*Exercise brief*. Nothing outside the stretch is wanted. Repeat exactly the lines of the listing below from the one that contains "Phe61Trp with target" through the one that contains "## Round 12: Ala23His", both ends included.

*Task inputs*.
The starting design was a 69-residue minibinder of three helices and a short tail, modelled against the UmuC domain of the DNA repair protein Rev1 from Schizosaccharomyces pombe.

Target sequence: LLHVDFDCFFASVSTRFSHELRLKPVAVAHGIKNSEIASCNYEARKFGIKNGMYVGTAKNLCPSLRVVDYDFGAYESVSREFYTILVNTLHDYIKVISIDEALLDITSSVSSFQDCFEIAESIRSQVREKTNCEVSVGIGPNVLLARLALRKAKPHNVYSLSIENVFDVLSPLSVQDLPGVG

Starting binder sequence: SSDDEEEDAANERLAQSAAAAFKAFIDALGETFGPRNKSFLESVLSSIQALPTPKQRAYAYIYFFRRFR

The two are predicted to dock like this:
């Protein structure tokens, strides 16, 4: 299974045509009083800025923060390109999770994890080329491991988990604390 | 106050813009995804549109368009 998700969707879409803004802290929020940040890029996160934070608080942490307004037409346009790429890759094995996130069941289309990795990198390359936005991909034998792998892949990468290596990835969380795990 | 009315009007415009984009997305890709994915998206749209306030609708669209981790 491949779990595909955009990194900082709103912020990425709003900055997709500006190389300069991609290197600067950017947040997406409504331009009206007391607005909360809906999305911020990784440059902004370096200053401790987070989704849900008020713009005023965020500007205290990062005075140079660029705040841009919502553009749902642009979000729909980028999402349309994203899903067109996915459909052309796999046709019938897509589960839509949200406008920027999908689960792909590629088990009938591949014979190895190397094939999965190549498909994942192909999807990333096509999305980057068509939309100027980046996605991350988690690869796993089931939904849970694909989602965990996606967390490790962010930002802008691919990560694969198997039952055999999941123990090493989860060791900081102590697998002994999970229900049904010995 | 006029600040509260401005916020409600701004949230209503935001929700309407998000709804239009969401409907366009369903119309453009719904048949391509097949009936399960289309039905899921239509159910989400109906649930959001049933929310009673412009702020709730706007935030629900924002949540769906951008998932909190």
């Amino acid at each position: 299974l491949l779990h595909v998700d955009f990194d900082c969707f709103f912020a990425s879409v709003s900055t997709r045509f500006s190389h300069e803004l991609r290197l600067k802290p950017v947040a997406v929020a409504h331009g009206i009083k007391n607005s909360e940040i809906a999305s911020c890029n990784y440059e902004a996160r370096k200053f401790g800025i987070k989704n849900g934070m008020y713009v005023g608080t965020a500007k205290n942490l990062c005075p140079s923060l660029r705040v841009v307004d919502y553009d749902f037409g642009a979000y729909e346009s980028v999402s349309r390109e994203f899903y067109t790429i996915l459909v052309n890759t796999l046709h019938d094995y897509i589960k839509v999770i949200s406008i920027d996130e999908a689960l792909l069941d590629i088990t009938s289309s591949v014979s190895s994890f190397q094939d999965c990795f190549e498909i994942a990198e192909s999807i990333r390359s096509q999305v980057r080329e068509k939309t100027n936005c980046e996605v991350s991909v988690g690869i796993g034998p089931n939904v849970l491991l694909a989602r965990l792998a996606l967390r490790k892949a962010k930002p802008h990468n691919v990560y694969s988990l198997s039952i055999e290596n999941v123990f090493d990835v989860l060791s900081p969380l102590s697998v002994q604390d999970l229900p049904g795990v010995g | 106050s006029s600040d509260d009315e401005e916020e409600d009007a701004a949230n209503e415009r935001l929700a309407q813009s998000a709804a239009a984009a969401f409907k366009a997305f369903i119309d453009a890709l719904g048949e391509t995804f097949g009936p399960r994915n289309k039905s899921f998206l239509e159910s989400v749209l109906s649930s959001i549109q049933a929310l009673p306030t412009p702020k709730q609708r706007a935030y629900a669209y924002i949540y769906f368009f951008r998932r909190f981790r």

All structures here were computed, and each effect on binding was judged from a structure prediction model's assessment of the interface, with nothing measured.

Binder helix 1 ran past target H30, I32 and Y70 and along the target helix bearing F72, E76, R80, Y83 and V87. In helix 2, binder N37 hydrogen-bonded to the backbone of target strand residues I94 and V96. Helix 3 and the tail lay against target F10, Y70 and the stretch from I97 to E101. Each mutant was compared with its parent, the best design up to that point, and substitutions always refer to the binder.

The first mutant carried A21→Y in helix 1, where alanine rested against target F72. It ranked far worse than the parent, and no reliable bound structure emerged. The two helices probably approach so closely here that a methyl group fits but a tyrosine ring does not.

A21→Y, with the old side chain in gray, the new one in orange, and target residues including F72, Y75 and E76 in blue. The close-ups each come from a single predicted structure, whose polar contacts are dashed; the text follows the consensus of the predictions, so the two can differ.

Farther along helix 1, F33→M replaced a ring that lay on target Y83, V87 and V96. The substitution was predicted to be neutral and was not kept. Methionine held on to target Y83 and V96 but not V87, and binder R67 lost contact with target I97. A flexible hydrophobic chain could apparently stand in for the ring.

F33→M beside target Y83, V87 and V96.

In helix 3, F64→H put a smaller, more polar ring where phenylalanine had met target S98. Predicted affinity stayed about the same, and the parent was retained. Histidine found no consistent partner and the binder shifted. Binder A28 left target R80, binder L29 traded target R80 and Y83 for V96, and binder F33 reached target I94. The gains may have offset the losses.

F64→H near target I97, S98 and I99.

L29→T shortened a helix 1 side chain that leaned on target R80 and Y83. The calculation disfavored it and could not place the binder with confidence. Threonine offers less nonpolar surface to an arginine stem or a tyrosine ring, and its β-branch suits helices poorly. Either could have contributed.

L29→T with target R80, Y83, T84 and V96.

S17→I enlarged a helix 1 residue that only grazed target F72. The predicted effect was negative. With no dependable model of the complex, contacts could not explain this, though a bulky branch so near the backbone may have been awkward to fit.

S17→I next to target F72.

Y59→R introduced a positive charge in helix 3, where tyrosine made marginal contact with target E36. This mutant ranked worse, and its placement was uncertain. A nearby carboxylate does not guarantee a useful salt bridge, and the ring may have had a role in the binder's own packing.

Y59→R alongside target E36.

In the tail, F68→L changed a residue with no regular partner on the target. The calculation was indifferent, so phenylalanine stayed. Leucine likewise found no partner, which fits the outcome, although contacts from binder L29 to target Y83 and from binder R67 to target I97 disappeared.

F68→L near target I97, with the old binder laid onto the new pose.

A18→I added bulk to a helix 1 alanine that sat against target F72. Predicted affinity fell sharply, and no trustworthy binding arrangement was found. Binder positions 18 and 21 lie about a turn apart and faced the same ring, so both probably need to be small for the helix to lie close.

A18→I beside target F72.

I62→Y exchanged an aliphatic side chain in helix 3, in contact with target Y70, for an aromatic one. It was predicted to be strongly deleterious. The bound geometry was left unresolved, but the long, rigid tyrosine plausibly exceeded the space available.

--

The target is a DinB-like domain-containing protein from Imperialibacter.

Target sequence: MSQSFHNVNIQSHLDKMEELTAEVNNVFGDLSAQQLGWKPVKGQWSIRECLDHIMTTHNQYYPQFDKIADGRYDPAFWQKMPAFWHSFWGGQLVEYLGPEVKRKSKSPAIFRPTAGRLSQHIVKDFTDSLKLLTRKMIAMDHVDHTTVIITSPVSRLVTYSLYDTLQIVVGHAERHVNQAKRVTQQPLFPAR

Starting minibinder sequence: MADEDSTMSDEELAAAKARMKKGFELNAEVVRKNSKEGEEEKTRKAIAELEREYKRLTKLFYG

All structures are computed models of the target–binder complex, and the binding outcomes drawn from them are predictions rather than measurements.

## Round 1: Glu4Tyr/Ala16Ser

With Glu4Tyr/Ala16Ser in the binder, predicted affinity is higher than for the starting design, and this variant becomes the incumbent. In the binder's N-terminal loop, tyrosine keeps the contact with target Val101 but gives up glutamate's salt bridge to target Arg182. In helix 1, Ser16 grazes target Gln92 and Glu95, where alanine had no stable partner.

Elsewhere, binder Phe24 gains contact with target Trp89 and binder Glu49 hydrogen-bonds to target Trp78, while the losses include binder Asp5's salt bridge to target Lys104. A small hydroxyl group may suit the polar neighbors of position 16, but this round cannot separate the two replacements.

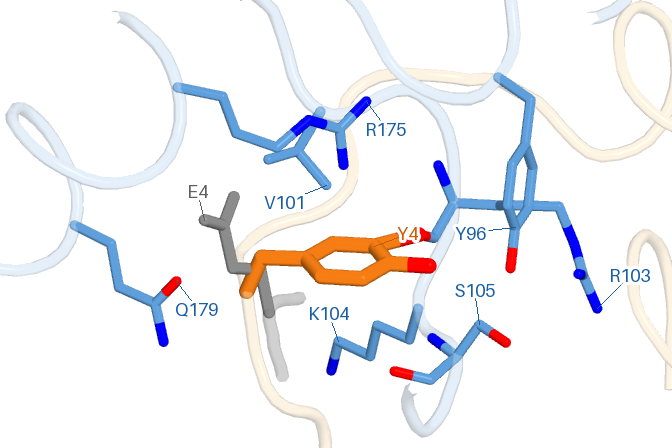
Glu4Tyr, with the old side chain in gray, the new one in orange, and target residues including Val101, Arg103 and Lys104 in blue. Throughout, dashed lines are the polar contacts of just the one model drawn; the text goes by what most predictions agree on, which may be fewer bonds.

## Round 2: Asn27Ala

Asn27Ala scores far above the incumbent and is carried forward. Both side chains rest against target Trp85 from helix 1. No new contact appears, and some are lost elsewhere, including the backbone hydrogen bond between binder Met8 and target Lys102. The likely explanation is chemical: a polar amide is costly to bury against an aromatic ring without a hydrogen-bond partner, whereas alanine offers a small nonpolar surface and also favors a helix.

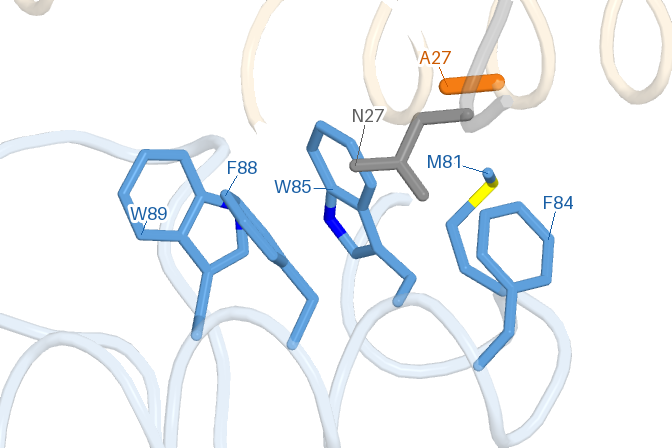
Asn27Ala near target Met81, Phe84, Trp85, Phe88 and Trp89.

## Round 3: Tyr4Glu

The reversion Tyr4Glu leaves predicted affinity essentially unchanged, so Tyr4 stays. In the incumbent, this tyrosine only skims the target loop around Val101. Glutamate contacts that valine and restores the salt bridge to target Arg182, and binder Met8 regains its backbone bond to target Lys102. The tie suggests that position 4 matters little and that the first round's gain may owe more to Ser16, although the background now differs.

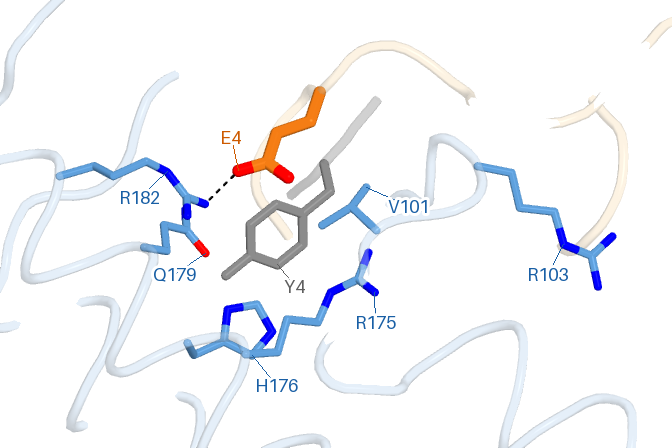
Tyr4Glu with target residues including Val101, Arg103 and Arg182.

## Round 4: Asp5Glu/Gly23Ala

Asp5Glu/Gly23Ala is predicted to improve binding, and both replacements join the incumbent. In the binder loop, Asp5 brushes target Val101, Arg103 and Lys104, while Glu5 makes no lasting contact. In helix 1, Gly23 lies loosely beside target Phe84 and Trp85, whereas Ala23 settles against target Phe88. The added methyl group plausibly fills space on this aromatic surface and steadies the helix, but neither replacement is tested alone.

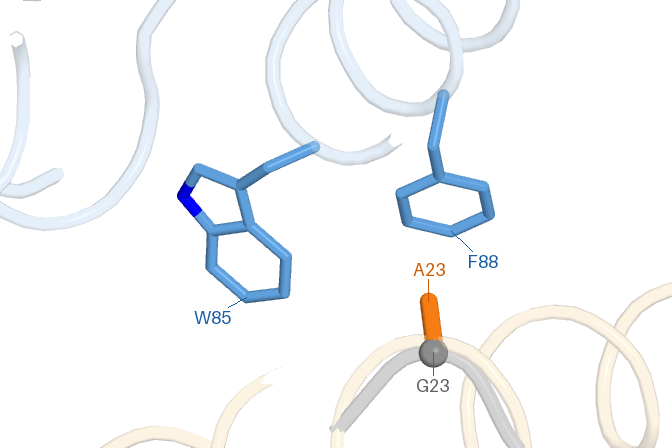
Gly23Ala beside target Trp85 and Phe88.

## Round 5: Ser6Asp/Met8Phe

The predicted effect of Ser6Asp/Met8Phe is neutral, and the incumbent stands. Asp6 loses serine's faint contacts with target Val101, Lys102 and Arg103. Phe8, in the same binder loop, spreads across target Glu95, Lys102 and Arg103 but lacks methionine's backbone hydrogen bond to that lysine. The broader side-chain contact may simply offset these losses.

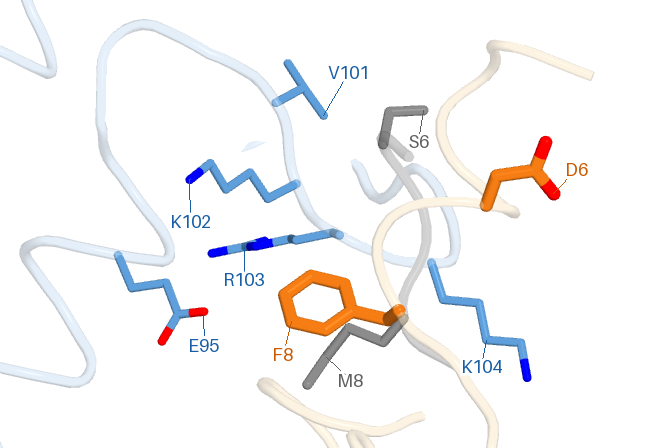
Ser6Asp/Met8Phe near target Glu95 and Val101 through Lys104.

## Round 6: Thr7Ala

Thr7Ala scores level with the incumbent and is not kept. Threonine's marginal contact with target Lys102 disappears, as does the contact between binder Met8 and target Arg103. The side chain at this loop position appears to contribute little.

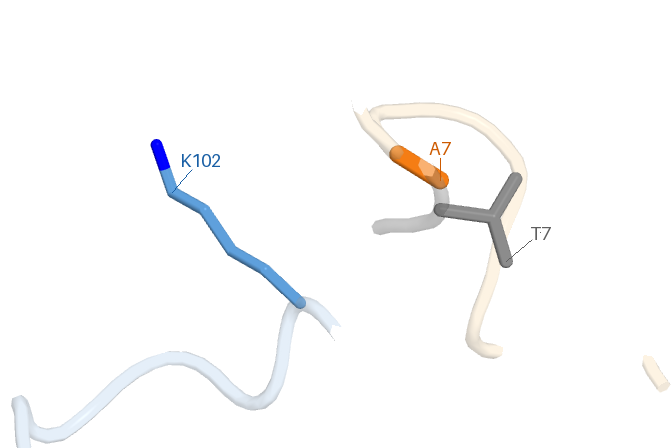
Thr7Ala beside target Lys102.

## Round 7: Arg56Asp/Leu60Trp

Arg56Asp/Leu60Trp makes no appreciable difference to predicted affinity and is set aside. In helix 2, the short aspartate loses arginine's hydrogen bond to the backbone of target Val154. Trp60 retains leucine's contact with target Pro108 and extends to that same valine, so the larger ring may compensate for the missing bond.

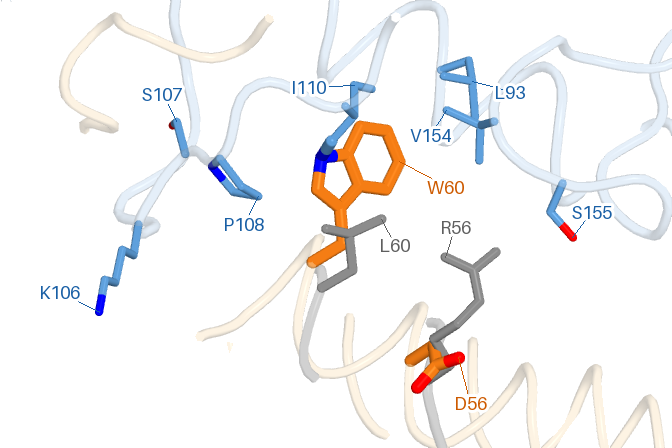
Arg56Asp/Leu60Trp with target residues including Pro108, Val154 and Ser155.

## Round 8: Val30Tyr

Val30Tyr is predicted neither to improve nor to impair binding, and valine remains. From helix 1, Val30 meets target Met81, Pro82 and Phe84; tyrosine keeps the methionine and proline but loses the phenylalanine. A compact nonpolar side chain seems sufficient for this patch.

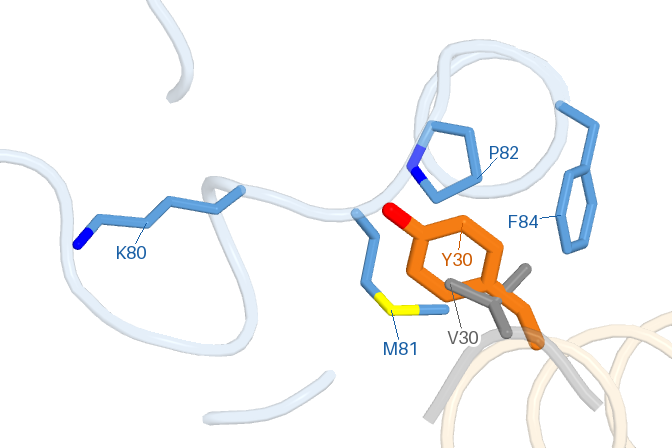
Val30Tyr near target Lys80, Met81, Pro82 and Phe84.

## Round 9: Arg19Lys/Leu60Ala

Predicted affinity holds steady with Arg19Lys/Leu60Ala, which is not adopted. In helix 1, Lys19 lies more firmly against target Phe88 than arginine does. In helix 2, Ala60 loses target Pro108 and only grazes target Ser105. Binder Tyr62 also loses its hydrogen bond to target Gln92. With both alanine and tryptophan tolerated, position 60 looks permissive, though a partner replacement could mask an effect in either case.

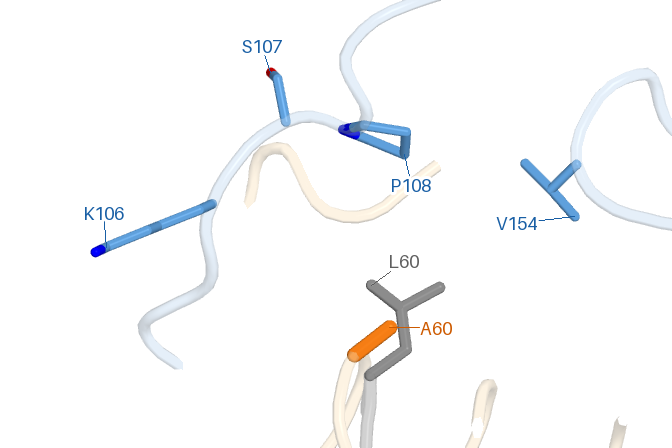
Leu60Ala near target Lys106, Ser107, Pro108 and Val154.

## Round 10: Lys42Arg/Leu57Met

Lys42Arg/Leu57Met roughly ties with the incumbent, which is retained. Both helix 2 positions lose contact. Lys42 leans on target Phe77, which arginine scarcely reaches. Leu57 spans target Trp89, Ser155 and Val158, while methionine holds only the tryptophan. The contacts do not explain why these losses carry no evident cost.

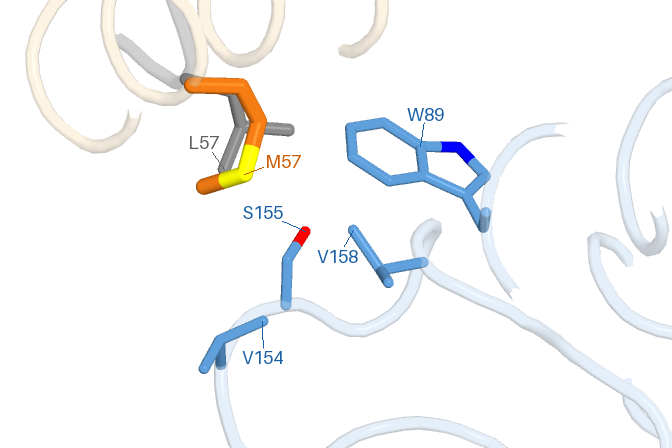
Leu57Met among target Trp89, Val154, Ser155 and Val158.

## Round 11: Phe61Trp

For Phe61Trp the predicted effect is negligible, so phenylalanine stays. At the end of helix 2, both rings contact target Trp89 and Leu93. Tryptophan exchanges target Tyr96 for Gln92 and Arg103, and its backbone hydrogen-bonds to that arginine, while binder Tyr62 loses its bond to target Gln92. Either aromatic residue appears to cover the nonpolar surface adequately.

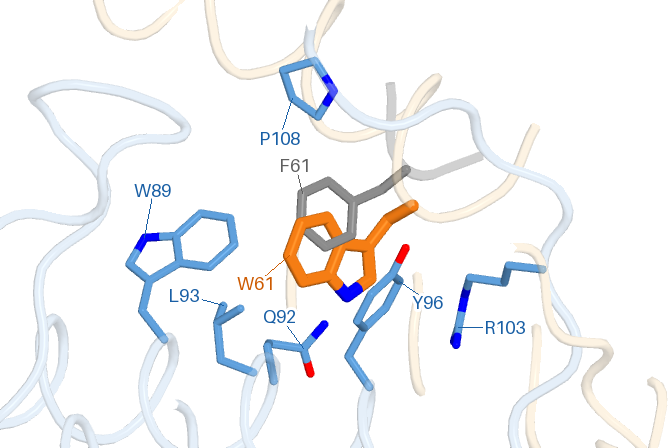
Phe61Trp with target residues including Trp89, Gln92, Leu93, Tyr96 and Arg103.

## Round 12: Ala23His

*Result of the exercise*.
Phe61Trp with target residues including Trp89, Gln92, Leu93, Tyr96 and Arg103.

## Round 12: Ala23His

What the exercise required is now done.